In Washington, a morning rally will be held at 10 a.m. ET, and the march will begin at 1:15 p.m. ET. We’ll bring you the latest updates from the nation’s capital as the day goes on.
Marchers Leave Their Protest Signs in Front of Trump's D.C. Hotel
Bryan Woolston / Reuters
Protest signs were ubiquitous at the Women’s March on Saturday. Some posters called for action (“Speak up for humanity”), while others portrayed messages of female empowerment (“The future is female”). By the afternoon, it became clear that many demonstrators didn’t plan to keep theirs for posterity’s sake. Instead, they left them behind in a conspicuous place:
It wasn’t just the pussy-cat ears: Many of the signs in downtown D.C. employed the word made infamous by President Trump in the leaked Access Hollywood video in October. Women hoisted hand-sketched vaginas and drew cat shapes on their block letters. One even used the c-word. They are reclaiming “pussy,” they said.
Mary Trudeau, 47, came from Atlanta. “After the election I was so depressed,” she said. “I said, I have to go, I have to participate, because if I don’t I’ll feel like I just did nothing.”
Her sign was inspired by Trump’s words in the Access Hollywood video, she said. “Instead of it being a vulgar word, it being a word of empowerment for women. Everything about my person is for me to decide.”

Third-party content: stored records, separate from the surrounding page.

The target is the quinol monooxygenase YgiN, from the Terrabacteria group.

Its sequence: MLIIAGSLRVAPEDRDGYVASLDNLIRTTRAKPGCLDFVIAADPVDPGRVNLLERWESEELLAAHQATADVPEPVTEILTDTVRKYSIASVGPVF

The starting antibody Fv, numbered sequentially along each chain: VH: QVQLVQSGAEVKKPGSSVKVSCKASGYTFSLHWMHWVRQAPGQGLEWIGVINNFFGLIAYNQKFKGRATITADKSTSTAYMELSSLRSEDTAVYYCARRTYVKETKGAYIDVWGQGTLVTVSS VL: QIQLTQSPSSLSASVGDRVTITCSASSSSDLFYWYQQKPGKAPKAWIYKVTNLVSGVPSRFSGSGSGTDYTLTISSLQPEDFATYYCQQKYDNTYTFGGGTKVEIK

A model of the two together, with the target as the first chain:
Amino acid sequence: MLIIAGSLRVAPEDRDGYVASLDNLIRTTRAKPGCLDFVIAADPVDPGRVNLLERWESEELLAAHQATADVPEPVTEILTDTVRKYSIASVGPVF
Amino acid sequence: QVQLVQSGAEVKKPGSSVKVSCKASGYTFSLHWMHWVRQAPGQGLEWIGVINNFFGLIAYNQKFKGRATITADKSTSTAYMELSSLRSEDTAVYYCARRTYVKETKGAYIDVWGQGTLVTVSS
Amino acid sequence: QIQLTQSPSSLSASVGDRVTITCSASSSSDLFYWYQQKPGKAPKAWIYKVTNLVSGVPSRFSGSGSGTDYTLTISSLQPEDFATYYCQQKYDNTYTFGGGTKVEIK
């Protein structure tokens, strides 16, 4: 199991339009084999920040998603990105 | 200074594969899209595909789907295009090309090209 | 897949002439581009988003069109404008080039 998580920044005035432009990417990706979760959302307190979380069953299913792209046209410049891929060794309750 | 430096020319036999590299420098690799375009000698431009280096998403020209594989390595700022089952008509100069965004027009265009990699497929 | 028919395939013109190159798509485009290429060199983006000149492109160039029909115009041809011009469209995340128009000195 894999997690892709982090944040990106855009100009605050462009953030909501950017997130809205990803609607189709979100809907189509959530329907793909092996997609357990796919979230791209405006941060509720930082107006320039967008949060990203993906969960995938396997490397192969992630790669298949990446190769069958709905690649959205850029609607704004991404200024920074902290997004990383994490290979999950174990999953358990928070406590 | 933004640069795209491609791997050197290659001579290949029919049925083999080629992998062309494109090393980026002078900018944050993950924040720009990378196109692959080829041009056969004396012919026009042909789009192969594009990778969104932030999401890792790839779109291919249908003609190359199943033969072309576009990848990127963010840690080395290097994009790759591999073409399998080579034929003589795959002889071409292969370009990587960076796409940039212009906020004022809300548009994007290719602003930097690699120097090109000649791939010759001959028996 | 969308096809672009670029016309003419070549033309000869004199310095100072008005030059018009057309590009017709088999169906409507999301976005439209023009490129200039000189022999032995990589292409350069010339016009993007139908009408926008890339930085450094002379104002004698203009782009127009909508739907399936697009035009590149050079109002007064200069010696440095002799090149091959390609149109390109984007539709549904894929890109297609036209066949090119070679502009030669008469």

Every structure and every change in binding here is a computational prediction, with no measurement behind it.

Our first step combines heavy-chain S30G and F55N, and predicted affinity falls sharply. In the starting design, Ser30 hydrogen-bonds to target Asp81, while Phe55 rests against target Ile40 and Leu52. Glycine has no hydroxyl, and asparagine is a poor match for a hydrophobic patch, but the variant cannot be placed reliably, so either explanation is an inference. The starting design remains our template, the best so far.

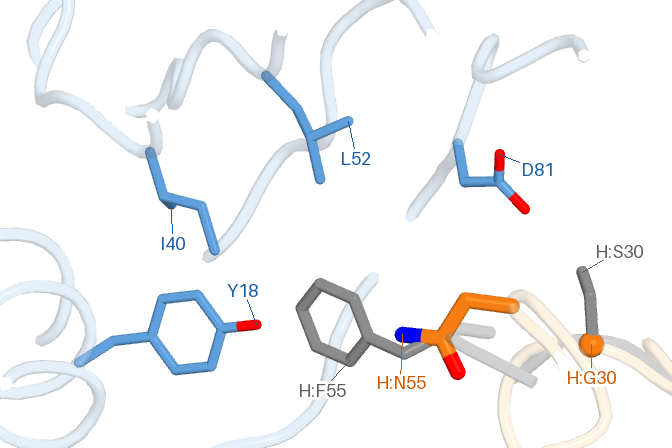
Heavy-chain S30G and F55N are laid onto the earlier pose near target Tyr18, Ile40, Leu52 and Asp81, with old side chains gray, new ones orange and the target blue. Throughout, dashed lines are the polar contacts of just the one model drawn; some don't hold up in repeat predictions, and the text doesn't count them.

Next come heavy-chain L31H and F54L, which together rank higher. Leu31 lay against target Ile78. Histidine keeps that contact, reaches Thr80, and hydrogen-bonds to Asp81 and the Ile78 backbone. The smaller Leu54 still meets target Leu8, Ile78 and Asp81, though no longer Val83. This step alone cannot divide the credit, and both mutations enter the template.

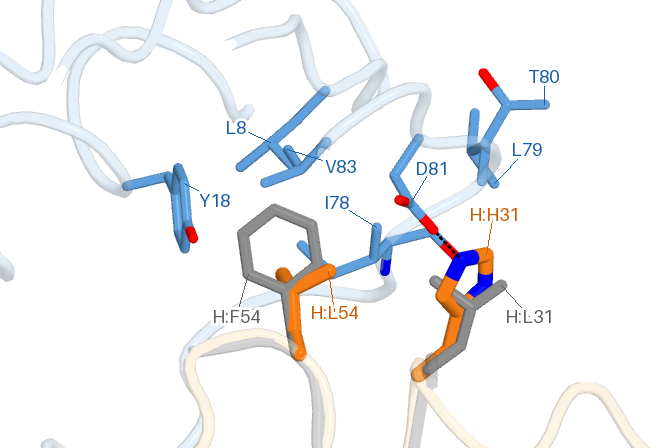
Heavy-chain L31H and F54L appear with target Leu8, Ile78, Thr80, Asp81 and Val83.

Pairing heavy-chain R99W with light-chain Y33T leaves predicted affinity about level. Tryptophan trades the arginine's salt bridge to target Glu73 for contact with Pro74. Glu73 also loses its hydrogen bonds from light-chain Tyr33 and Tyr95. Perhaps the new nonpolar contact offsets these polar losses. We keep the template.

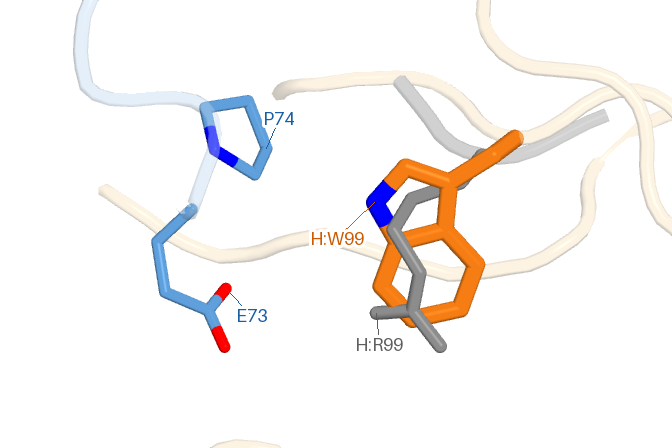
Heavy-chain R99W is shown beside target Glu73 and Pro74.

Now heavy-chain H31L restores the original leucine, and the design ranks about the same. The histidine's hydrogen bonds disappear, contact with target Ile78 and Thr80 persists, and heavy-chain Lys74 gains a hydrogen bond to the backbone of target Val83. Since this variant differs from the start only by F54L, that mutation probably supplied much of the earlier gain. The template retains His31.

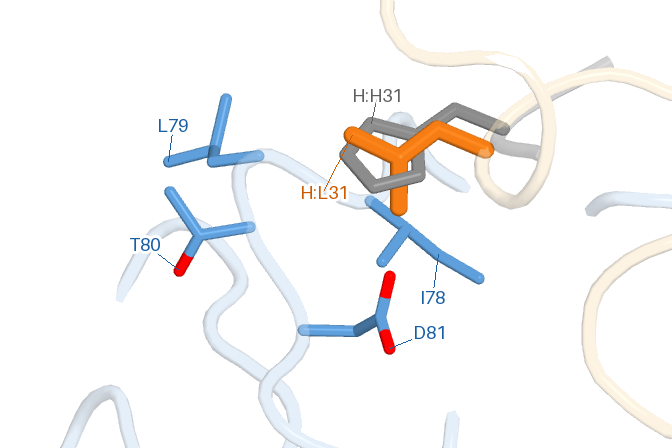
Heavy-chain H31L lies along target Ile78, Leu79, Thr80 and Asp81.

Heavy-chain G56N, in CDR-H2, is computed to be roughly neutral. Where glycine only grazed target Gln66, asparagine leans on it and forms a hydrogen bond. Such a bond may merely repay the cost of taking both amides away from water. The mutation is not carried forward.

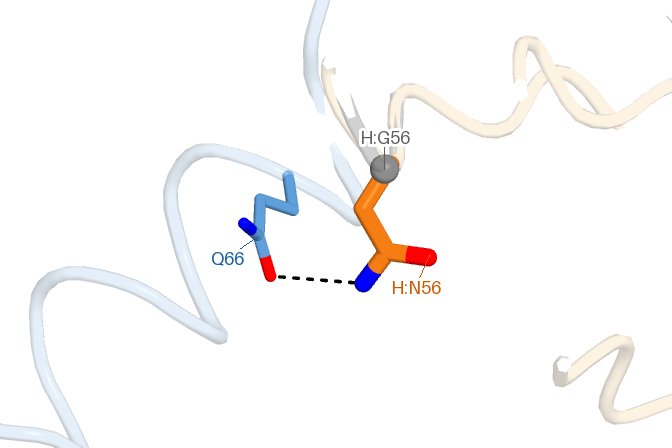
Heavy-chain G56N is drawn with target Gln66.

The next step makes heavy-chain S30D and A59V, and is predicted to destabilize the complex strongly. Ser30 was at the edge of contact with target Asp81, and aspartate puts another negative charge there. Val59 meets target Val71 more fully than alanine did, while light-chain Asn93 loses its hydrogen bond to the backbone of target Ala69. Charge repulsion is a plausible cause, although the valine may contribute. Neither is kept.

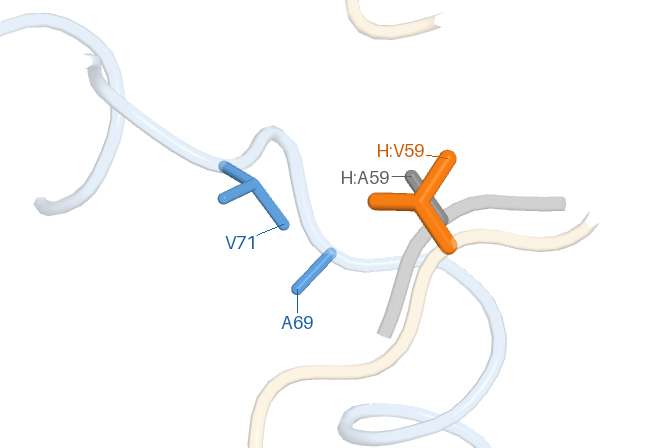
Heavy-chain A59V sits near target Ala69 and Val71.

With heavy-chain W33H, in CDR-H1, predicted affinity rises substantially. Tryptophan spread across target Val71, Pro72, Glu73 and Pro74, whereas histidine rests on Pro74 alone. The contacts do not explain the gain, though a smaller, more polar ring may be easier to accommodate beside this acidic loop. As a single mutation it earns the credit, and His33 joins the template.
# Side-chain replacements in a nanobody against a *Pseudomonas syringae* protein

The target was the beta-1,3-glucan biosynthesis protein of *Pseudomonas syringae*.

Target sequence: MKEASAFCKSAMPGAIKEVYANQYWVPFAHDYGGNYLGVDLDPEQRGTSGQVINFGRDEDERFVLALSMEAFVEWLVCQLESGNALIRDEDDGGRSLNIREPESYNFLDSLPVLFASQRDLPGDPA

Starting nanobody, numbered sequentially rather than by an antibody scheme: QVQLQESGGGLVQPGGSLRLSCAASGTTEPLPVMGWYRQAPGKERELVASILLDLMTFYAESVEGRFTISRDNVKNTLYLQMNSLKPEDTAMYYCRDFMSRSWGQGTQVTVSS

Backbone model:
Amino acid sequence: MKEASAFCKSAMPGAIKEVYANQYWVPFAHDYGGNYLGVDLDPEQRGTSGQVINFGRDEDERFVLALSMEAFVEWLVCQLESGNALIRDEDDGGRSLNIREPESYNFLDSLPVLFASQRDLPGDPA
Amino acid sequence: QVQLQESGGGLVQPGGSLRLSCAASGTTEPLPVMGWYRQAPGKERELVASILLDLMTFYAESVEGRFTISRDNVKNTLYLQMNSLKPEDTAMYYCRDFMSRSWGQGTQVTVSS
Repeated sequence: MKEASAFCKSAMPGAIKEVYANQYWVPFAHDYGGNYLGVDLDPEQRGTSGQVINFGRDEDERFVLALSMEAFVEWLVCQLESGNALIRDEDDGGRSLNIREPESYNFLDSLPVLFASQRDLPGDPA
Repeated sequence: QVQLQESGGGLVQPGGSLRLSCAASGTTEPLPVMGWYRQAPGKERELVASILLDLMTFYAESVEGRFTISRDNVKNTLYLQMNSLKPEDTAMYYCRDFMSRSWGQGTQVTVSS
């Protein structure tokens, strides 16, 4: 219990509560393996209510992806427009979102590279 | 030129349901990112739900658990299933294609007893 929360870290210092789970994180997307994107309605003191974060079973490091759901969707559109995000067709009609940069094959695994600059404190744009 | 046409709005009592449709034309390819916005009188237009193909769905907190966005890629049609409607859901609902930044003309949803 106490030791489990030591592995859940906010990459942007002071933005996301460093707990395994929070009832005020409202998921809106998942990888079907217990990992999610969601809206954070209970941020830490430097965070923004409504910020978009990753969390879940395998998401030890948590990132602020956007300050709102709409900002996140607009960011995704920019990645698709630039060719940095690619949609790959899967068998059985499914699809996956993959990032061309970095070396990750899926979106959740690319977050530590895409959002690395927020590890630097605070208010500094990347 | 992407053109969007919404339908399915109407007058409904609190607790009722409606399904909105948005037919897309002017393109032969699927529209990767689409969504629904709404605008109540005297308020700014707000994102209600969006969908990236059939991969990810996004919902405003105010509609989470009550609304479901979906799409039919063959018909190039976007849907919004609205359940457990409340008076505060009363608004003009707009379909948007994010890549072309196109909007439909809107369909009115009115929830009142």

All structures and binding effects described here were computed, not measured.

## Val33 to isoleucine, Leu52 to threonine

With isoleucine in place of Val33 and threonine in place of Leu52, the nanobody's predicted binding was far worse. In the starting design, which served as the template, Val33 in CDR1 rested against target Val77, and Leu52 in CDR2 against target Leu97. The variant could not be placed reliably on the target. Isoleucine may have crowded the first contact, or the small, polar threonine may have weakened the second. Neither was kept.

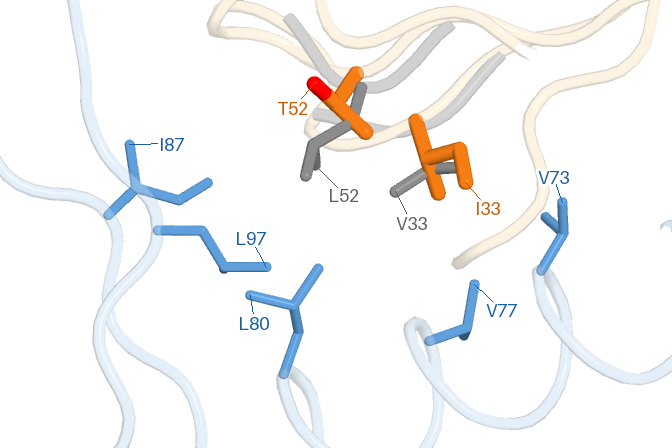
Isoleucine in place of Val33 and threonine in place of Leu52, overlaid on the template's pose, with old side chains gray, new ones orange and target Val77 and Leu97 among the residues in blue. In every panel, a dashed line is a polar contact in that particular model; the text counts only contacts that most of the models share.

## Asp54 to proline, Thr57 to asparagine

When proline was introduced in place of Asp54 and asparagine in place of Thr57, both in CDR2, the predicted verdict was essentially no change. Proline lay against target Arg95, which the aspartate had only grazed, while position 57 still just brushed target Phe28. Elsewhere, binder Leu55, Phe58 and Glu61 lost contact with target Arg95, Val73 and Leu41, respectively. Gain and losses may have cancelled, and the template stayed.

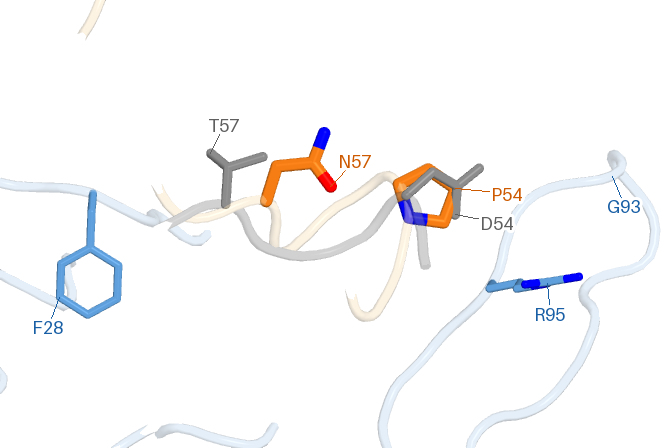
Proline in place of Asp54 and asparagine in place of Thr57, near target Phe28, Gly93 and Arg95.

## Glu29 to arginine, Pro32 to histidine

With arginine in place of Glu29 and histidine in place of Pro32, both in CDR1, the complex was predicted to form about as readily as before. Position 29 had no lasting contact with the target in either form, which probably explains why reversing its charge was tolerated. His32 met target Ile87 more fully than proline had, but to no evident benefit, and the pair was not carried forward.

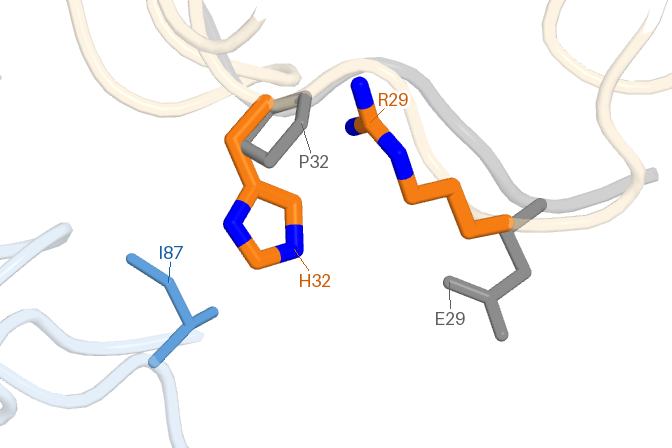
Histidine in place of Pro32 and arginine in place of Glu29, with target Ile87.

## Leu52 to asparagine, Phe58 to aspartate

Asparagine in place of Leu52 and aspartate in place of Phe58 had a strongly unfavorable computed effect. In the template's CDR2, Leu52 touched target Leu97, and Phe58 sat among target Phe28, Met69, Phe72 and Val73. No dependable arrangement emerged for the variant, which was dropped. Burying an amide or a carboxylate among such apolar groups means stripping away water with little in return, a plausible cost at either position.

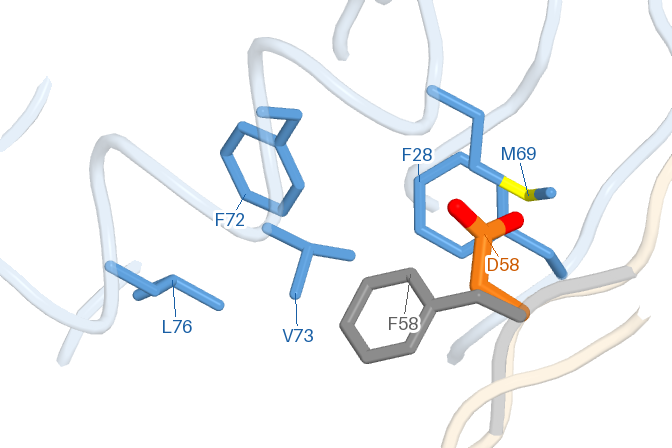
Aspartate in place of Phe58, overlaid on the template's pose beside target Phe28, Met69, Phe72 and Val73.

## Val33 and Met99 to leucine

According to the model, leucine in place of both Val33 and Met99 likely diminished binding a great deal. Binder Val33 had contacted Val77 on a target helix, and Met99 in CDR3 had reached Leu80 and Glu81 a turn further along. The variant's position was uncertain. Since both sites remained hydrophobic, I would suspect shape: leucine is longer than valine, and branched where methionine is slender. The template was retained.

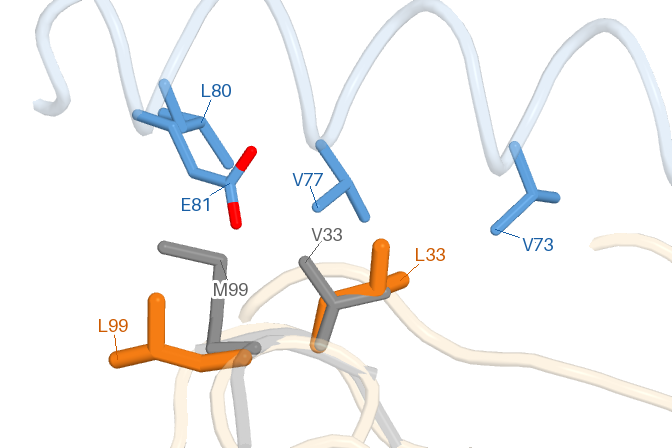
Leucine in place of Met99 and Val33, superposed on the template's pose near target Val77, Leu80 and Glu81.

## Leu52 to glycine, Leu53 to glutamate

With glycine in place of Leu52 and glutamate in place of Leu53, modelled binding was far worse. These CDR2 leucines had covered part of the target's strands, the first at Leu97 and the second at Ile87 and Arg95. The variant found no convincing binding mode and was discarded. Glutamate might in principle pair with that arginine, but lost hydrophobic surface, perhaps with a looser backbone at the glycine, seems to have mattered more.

Kerry Gaertner-Gerbracht Credit Olga Khazan / The Atlantic
Kerry Gaertner-Gerbracht had her 11-year-old daughter make her sign—she wanted to get involved. “Trump has brought the word to the national conversation,” Gaertner-Gerbracht said. “If this is what our president is saying, she should get comfortable with it, too.”
One element of Trump’s victory, she believes, was “the masculine fear of the vagina. It’s a very basic thing.”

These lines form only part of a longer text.